04:48 PM
Australian Banks Respond to Fires, But Systems Safe
Bank systems were not affected by Australia's devastating wildfires that claimed 200 lives and thousands of properties earlier this month, according to a technology vendor that is part owned by one of the country's biggest banks, National Australia Bank.
Although NAB is based in Melbourne, the city nearest to the fires that raged for days in southern Australia, the fires only came within an hour of city limits, Mike Aston chief executive of payments processer Distra, told BS&T in an interview. And, Australian banks typically have their disaster recovery centers in cities, added the CEO of Distra—a company in which NAB just took a 25 percent stake.

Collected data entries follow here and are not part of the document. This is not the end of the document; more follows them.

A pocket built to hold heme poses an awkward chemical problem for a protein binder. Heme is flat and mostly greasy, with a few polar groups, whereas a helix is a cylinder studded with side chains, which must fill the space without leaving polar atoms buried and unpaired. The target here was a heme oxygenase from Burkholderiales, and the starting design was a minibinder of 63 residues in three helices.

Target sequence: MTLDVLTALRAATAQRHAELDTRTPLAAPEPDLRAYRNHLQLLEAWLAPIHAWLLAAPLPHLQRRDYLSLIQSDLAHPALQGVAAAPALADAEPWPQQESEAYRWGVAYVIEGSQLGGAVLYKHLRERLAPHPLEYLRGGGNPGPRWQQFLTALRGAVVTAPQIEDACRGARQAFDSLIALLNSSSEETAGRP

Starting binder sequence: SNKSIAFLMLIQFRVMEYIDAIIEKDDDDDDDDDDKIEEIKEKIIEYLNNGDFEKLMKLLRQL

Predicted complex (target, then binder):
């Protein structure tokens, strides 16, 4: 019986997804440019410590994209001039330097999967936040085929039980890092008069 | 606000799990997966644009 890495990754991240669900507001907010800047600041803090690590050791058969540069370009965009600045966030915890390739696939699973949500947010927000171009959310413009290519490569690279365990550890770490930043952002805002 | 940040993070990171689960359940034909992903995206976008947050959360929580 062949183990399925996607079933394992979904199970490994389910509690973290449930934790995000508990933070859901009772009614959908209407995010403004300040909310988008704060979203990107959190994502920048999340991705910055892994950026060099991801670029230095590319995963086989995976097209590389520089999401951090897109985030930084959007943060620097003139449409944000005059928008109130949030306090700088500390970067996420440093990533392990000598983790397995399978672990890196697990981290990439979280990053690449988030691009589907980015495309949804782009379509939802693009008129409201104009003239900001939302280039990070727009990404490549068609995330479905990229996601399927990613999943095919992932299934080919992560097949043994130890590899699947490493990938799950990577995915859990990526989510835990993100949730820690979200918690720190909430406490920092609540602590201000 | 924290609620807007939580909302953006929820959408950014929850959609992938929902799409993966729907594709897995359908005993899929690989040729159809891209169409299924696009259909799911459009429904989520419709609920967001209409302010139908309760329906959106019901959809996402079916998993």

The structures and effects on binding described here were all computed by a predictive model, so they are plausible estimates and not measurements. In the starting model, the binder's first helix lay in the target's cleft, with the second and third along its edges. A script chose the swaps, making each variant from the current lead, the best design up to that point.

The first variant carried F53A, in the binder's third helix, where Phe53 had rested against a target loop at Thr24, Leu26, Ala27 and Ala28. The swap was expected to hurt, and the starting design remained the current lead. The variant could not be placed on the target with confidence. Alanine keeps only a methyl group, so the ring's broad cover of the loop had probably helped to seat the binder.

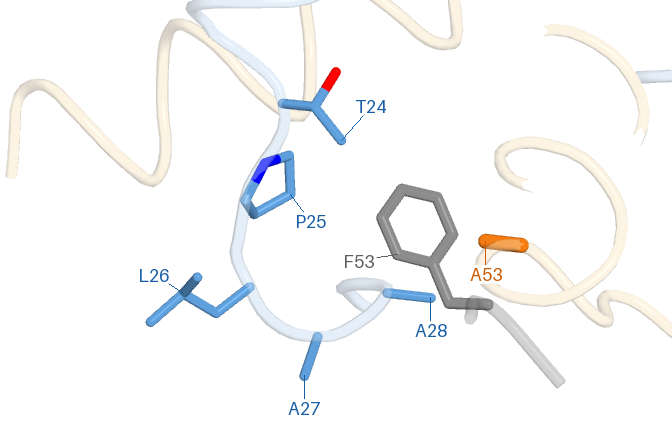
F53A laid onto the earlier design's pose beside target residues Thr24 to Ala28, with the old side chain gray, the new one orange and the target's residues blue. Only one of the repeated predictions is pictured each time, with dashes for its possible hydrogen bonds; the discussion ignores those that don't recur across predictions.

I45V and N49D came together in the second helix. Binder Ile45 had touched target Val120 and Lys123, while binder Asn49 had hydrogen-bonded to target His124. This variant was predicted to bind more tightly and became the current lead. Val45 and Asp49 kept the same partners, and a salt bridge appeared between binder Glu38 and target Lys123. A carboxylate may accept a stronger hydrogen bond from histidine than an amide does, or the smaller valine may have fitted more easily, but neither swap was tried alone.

Although U.S. banks typically place their disaster recovery sites in rural areas, both for cheaper facilities and, in recent years, for fear of terrorist attacks directed at cities, in Australia it's the opposite, Aston said. "It wouldn't be good disaster recovery planning to place your back-up site in an area where bushfires are known to occur," he wryly observes.
NAB, Australia's biggest bank by assets, with Aus. $657 billion, or roughly $423 billion U.S., is nonetheless clearly affected by the fires that blackened 1,500 square miles of forests and farms in Victoria state.
A special resource center on NAB's home page, offers 'Victoria Bushfire Relief': measures such as Aus. $10,000 ($6,400) cash grants to damaged businesses; waivers of insurance excesses to claimants and expedited replacement bank cards.